-- Opening Marker --

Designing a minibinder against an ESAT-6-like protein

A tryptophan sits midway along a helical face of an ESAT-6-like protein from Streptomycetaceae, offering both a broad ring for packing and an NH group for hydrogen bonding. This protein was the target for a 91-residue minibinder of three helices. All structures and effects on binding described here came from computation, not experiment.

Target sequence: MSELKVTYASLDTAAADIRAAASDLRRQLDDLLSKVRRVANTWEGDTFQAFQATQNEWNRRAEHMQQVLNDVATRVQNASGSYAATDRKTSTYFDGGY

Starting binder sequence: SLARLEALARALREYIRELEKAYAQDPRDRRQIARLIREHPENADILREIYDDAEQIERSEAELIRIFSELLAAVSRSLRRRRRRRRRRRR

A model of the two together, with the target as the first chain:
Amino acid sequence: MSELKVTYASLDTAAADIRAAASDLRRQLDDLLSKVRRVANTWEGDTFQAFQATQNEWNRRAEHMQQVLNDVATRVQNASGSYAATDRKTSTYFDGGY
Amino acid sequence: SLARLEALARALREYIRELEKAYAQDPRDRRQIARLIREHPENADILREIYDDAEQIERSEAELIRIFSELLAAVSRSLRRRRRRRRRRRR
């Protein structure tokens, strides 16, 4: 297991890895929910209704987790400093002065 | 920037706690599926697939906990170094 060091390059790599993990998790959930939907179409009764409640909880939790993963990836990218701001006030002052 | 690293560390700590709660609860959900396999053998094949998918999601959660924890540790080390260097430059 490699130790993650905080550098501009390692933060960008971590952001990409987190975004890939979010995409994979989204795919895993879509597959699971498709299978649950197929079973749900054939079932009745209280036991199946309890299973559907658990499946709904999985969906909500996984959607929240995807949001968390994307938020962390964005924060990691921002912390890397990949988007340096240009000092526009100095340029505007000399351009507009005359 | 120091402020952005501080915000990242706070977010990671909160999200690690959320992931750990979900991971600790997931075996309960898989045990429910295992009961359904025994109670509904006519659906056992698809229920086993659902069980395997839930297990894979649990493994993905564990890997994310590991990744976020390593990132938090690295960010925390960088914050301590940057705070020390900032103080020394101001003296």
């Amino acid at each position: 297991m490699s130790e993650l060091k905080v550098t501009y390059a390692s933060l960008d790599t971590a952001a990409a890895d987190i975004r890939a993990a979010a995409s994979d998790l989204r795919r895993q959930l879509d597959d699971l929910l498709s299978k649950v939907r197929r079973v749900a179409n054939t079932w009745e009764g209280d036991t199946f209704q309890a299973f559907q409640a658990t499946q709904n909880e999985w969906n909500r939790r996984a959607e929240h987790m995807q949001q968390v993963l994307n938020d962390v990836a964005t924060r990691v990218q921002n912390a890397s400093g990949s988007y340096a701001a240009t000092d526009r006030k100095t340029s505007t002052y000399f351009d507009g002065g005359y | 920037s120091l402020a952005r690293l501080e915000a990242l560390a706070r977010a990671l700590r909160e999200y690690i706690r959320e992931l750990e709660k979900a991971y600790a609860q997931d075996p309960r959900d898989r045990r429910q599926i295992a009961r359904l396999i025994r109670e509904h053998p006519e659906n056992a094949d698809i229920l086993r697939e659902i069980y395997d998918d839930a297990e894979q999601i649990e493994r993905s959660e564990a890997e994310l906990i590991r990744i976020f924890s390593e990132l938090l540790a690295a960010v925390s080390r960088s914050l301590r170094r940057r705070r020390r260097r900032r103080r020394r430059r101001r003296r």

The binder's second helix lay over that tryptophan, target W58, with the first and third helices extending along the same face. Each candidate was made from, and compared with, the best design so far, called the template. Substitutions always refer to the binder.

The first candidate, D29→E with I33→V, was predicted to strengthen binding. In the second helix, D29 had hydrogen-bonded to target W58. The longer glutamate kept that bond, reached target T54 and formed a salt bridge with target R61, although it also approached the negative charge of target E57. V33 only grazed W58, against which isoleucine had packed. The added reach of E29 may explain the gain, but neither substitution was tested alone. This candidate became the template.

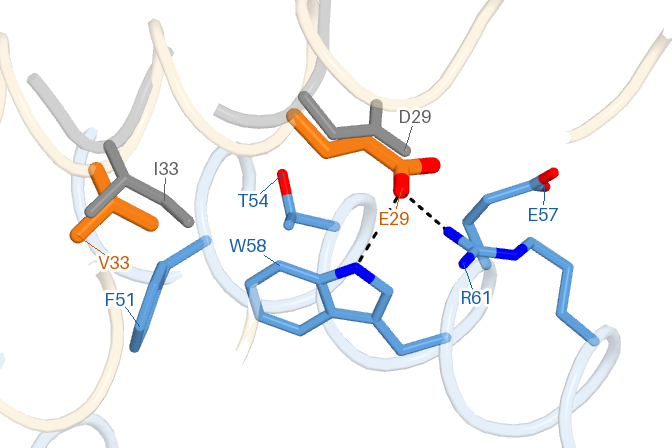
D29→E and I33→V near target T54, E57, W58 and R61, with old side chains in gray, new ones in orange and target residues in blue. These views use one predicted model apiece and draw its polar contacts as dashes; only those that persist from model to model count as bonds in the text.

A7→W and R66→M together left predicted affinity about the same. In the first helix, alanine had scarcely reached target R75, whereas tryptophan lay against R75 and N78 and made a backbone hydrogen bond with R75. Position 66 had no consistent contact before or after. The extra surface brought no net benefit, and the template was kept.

-- Closing Marker --

- **Task to carry out**: When you retype the listing, keep every line exactly as it is and drop the pictures.

- **Written answer**:
Designing a minibinder against an ESAT-6-like protein

A tryptophan sits midway along a helical face of an ESAT-6-like protein from Streptomycetaceae, offering both a broad ring for packing and an NH group for hydrogen bonding. This protein was the target for a 91-residue minibinder of three helices. All structures and effects on binding described here came from computation, not experiment.

Target sequence: MSELKVTYASLDTAAADIRAAASDLRRQLDDLLSKVRRVANTWEGDTFQAFQATQNEWNRRAEHMQQVLNDVATRVQNASGSYAATDRKTSTYFDGGY

Starting binder sequence: SLARLEALARALREYIRELEKAYAQDPRDRRQIARLIREHPENADILREIYDDAEQIERSEAELIRIFSELLAAVSRSLRRRRRRRRRRRR

A model of the two together, with the target as the first chain:
Amino acid sequence: MSELKVTYASLDTAAADIRAAASDLRRQLDDLLSKVRRVANTWEGDTFQAFQATQNEWNRRAEHMQQVLNDVATRVQNASGSYAATDRKTSTYFDGGY
Amino acid sequence: SLARLEALARALREYIRELEKAYAQDPRDRRQIARLIREHPENADILREIYDDAEQIERSEAELIRIFSELLAAVSRSLRRRRRRRRRRRR
């Protein structure tokens, strides 16, 4: 297991890895929910209704987790400093002065 | 920037706690599926697939906990170094 060091390059790599993990998790959930939907179409009764409640909880939790993963990836990218701001006030002052 | 690293560390700590709660609860959900396999053998094949998918999601959660924890540790080390260097430059 490699130790993650905080550098501009390692933060960008971590952001990409987190975004890939979010995409994979989204795919895993879509597959699971498709299978649950197929079973749900054939079932009745209280036991199946309890299973559907658990499946709904999985969906909500996984959607929240995807949001968390994307938020962390964005924060990691921002912390890397990949988007340096240009000092526009100095340029505007000399351009507009005359 | 120091402020952005501080915000990242706070977010990671909160999200690690959320992931750990979900991971600790997931075996309960898989045990429910295992009961359904025994109670509904006519659906056992698809229920086993659902069980395997839930297990894979649990493994993905564990890997994310590991990744976020390593990132938090690295960010925390960088914050301590940057705070020390900032103080020394101001003296």
């Amino acid at each position: 297991m490699s130790e993650l060091k905080v550098t501009y390059a390692s933060l960008d790599t971590a952001a990409a890895d987190i975004r890939a993990a979010a995409s994979d998790l989204r795919r895993q959930l879509d597959d699971l929910l498709s299978k649950v939907r197929r079973v749900a179409n054939t079932w009745e009764g209280d036991t199946f209704q309890a299973f559907q409640a658990t499946q709904n909880e999985w969906n909500r939790r996984a959607e929240h987790m995807q949001q968390v993963l994307n938020d962390v990836a964005t924060r990691v990218q921002n912390a890397s400093g990949s988007y340096a701001a240009t000092d526009r006030k100095t340029s505007t002052y000399f351009d507009g002065g005359y | 920037s120091l402020a952005r690293l501080e915000a990242l560390a706070r977010a990671l700590r909160e999200y690690i706690r959320e992931l750990e709660k979900a991971y600790a609860q997931d075996p309960r959900d898989r045990r429910q599926i295992a009961r359904l396999i025994r109670e509904h053998p006519e659906n056992a094949d698809i229920l086993r697939e659902i069980y395997d998918d839930a297990e894979q999601i649990e493994r993905s959660e564990a890997e994310l906990i590991r990744i976020f924890s390593e990132l938090l540790a690295a960010v925390s080390r960088s914050l301590r170094r940057r705070r020390r260097r900032r103080r020394r430059r101001r003296r």

The binder's second helix lay over that tryptophan, target W58, with the first and third helices extending along the same face. Each candidate was made from, and compared with, the best design so far, called the template. Substitutions always refer to the binder.

The first candidate, D29→E with I33→V, was predicted to strengthen binding. In the second helix, D29 had hydrogen-bonded to target W58. The longer glutamate kept that bond, reached target T54 and formed a salt bridge with target R61, although it also approached the negative charge of target E57. V33 only grazed W58, against which isoleucine had packed. The added reach of E29 may explain the gain, but neither substitution was tested alone. This candidate became the template.

D29→E and I33→V near target T54, E57, W58 and R61, with old side chains in gray, new ones in orange and target residues in blue. These views use one predicted model apiece and draw its polar contacts as dashes; only those that persist from model to model count as bonds in the text.

A7→W and R66→M together left predicted affinity about the same. In the first helix, alanine had scarcely reached target R75, whereas tryptophan lay against R75 and N78 and made a backbone hydrogen bond with R75. Position 66 had no consistent contact before or after. The extra surface brought no net benefit, and the template was kept.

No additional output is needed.